A primeira econômica. Não se botam todos os ovos num só cesto. A greve parou tudo: caminhões, ônibus, BRT, aviões, ambulâncias, taxis e lanchas e em consequência a indústria, a exportação, o abastecimento alimentar, a saúde e o turismo. Os prejuízos são incalculáveis e as metas econômicas furadas. Embora a crise seja estrutural, foi deflagrada por Parente ao alinhar o diesel ao aumento diário e cumulativo do petróleo e do dólar. Como o combustível entra no preço de tudo, com essa lógica todos os preços e salários deveriam ser indexados pelo dólar. Atitude burra, porque um menor preço do diesel, que serve ao transporte público e de cargas, poderia ser compensado por uns centavos a mais na gasolina do carro individual, sem necessidade de voltar a tabelar preços, cortar os programas sociais, provocar a queda das ações da Petrobrás e renunciar.

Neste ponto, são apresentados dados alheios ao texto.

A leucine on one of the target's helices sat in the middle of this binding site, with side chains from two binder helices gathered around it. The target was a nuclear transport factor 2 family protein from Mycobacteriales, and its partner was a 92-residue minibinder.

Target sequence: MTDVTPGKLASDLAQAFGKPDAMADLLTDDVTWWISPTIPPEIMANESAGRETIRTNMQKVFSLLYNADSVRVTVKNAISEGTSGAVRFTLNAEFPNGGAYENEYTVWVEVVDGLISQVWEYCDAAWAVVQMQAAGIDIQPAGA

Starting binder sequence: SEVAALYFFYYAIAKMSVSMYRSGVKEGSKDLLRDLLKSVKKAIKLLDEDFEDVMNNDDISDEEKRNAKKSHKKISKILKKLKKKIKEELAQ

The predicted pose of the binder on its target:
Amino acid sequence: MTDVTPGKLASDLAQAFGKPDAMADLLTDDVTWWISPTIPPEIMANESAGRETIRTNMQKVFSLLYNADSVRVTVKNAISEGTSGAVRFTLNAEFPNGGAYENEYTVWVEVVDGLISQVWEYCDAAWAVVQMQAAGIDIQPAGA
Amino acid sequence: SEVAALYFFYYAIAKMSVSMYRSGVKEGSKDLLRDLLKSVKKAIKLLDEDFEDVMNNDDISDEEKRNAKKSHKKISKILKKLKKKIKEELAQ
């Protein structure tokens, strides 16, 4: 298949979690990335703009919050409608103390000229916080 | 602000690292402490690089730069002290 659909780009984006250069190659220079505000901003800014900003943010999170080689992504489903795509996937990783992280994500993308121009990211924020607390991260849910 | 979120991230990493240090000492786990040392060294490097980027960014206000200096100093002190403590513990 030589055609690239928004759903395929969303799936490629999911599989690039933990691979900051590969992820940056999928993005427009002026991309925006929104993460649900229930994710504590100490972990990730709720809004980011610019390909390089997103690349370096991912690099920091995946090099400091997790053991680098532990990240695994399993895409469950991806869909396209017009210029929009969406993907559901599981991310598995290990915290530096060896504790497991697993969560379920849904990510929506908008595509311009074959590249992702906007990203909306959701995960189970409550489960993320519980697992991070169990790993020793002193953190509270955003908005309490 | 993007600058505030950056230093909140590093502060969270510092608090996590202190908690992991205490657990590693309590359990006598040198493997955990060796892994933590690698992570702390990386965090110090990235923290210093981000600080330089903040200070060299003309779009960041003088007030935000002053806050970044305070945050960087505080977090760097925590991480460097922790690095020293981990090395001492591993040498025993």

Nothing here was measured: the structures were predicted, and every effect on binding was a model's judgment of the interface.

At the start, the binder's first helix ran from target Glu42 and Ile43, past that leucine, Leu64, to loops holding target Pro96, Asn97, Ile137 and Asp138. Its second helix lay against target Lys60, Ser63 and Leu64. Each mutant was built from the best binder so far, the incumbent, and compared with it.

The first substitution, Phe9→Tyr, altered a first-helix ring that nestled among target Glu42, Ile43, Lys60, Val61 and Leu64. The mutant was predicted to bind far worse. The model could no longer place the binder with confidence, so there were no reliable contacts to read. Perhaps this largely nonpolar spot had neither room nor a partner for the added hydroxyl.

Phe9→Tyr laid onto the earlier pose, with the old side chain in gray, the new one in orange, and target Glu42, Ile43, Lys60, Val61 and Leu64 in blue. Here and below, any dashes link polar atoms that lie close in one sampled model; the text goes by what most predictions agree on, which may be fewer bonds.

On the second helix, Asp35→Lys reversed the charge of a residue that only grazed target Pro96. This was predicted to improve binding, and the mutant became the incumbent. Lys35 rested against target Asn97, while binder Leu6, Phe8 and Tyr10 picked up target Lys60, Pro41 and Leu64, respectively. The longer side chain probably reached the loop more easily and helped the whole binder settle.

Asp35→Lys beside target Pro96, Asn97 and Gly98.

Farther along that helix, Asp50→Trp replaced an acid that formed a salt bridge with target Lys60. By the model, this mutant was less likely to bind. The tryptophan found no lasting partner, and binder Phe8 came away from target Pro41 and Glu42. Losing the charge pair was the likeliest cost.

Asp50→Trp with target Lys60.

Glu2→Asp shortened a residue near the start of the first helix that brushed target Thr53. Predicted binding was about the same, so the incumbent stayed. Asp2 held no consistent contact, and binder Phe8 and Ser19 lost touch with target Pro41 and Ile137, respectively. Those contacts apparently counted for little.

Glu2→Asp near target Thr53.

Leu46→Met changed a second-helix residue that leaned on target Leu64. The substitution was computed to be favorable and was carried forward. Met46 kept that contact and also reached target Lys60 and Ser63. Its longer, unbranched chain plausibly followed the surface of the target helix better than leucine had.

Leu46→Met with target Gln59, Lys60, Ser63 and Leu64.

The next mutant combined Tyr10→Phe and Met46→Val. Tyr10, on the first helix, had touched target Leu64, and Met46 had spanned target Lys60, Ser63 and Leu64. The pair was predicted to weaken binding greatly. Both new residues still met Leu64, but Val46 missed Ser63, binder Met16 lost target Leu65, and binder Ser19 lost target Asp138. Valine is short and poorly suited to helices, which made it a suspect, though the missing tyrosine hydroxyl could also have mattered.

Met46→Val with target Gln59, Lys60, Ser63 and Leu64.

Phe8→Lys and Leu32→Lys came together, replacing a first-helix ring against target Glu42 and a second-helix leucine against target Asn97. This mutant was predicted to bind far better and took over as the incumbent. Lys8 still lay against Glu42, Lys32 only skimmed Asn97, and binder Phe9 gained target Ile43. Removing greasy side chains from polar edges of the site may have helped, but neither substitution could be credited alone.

A segunda lição é política. O governo arrogante não ouviu, nem dialogou. Ignorou as advertências e a força das redes sociais. O movimento foi liderado por caminhoneiros autônomos terceirizados. A terceirização tirou dos sindicatos a representatividade e o governo não teve com quem negociar. Passou-se da guerra tradicional para a guerrilha. A solidariedade da população aos caminhoneiros revela a revolta da sociedade contra um estado corrupto, incompetente e sem políticas públicas. O governo se ajoelhou diante dos caminhoneiros, dando os anéis para não perder os dedos ou a cabeça.

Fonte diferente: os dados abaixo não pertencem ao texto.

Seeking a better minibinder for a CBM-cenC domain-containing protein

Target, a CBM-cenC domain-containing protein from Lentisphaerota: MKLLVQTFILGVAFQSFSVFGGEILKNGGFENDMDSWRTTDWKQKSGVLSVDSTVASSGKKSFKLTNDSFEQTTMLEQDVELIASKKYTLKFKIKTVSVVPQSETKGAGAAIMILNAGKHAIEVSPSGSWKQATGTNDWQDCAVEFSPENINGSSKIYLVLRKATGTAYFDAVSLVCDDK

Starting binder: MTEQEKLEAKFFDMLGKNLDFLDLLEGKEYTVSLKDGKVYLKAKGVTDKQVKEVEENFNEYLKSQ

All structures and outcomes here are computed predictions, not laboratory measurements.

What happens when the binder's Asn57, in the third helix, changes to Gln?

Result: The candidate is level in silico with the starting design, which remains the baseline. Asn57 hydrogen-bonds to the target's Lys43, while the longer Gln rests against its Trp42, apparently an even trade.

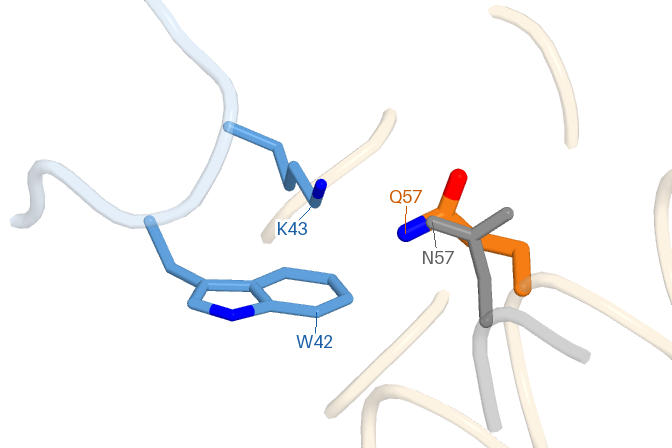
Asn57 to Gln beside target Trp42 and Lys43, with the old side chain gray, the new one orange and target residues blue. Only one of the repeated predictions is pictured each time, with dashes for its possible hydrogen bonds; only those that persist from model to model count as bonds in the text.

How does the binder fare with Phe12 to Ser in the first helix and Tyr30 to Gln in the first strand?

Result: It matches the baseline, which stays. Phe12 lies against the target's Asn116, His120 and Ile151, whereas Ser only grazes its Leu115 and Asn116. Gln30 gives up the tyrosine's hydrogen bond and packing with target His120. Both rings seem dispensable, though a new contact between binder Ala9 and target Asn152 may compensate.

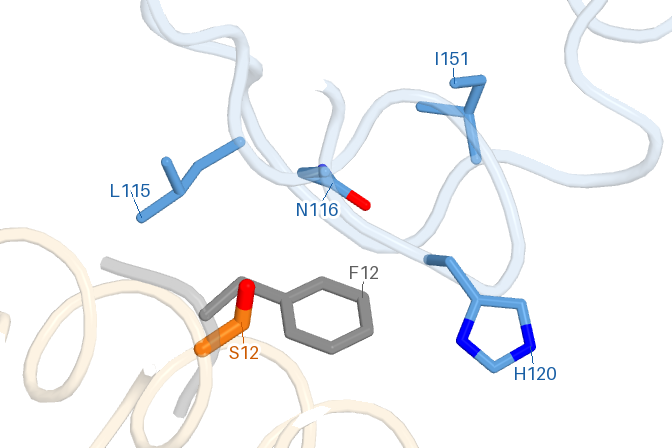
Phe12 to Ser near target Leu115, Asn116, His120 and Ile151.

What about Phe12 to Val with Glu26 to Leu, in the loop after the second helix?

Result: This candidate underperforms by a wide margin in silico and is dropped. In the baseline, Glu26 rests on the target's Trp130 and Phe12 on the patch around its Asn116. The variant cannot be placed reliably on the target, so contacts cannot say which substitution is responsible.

A última lição é social. O patrão não pode mais viver tranquilo no condomínio fechado e no carro blindado, num país desigual e conflagrado. Os Mauricinhos tiveram que empurrar o carro até o posto, andar de ônibus lotados ou à pé no escuro. O establishment descobriu que trabalhadores como caminhoneiros, que produzem e transportam seus bens, guardam um segredo: sabem usar o celular como uma arma e se articular silenciosamente.